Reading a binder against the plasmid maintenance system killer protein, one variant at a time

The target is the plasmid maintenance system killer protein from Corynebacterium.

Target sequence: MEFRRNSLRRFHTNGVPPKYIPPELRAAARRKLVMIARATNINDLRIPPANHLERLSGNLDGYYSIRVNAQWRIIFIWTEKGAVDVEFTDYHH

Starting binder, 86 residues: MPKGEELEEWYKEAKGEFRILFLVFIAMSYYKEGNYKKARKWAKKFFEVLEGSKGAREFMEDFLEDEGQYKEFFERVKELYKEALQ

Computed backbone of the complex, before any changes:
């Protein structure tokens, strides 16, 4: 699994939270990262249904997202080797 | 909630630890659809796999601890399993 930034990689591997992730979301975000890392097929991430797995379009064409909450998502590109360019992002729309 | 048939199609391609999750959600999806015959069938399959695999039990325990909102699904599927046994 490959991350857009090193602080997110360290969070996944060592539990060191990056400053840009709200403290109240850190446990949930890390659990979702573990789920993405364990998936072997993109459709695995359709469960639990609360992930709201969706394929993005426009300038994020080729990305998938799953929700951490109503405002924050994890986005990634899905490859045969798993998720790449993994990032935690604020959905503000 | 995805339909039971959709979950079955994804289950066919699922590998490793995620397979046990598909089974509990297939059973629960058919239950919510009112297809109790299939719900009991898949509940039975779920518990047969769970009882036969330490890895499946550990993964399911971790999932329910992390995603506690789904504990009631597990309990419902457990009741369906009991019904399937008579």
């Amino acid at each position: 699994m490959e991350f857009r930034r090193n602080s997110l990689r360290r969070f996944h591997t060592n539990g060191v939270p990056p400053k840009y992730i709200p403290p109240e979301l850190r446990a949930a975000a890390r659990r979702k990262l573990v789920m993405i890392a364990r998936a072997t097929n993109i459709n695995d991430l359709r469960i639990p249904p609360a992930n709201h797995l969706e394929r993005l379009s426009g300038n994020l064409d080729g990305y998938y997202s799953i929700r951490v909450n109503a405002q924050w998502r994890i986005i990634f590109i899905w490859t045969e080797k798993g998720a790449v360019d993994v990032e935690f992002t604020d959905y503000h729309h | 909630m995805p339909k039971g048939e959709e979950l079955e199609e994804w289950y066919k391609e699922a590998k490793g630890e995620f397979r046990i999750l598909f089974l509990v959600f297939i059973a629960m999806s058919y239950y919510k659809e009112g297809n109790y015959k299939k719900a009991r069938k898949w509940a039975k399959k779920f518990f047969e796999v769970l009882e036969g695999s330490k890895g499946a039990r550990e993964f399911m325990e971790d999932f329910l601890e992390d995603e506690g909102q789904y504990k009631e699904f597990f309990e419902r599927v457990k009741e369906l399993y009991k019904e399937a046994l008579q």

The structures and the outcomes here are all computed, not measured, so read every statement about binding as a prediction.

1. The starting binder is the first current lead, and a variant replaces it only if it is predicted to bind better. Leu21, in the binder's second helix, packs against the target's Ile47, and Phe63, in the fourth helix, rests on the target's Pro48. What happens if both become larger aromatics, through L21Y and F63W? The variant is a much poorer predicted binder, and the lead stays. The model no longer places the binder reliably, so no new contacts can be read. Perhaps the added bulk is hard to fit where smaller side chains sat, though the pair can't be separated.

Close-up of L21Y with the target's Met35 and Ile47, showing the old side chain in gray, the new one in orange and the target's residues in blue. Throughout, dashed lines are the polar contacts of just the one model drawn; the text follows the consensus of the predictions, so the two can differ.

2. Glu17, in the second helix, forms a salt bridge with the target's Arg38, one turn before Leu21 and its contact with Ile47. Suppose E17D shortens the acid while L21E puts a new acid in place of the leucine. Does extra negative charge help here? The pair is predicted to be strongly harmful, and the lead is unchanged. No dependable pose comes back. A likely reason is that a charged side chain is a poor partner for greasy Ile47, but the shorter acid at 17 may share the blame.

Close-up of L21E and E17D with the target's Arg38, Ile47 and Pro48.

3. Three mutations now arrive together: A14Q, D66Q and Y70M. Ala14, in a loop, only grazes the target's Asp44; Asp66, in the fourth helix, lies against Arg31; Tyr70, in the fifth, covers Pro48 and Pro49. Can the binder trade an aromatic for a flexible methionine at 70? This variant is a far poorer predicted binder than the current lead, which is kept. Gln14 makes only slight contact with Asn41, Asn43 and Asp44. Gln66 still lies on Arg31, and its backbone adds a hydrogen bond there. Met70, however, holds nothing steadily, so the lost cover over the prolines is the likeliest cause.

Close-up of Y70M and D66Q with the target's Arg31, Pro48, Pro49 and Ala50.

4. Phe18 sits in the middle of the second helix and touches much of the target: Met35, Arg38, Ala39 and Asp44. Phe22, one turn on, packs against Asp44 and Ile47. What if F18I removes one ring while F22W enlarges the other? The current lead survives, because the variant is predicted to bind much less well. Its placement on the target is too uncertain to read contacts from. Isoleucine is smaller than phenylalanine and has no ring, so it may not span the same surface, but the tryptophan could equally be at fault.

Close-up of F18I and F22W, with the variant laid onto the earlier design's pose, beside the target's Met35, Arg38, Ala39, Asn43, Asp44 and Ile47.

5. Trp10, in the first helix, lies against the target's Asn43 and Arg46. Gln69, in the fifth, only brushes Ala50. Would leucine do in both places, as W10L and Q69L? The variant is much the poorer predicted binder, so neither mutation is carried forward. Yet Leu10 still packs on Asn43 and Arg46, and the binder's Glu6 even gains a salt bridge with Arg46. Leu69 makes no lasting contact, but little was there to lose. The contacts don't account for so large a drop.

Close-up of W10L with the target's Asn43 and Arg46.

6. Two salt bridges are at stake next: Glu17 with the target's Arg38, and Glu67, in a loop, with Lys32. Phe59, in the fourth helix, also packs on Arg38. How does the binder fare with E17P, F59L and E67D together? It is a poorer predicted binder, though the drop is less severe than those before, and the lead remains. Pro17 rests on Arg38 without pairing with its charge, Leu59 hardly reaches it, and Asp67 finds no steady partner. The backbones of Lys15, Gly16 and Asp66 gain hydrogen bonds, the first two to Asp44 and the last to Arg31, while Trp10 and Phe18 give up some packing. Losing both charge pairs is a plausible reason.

══════════

For this task, copy every line of the material in which "maintenance" appears.

Reading a binder against the plasmid maintenance system killer protein, one variant at a time
The target is the plasmid maintenance system killer protein from Corynebacterium.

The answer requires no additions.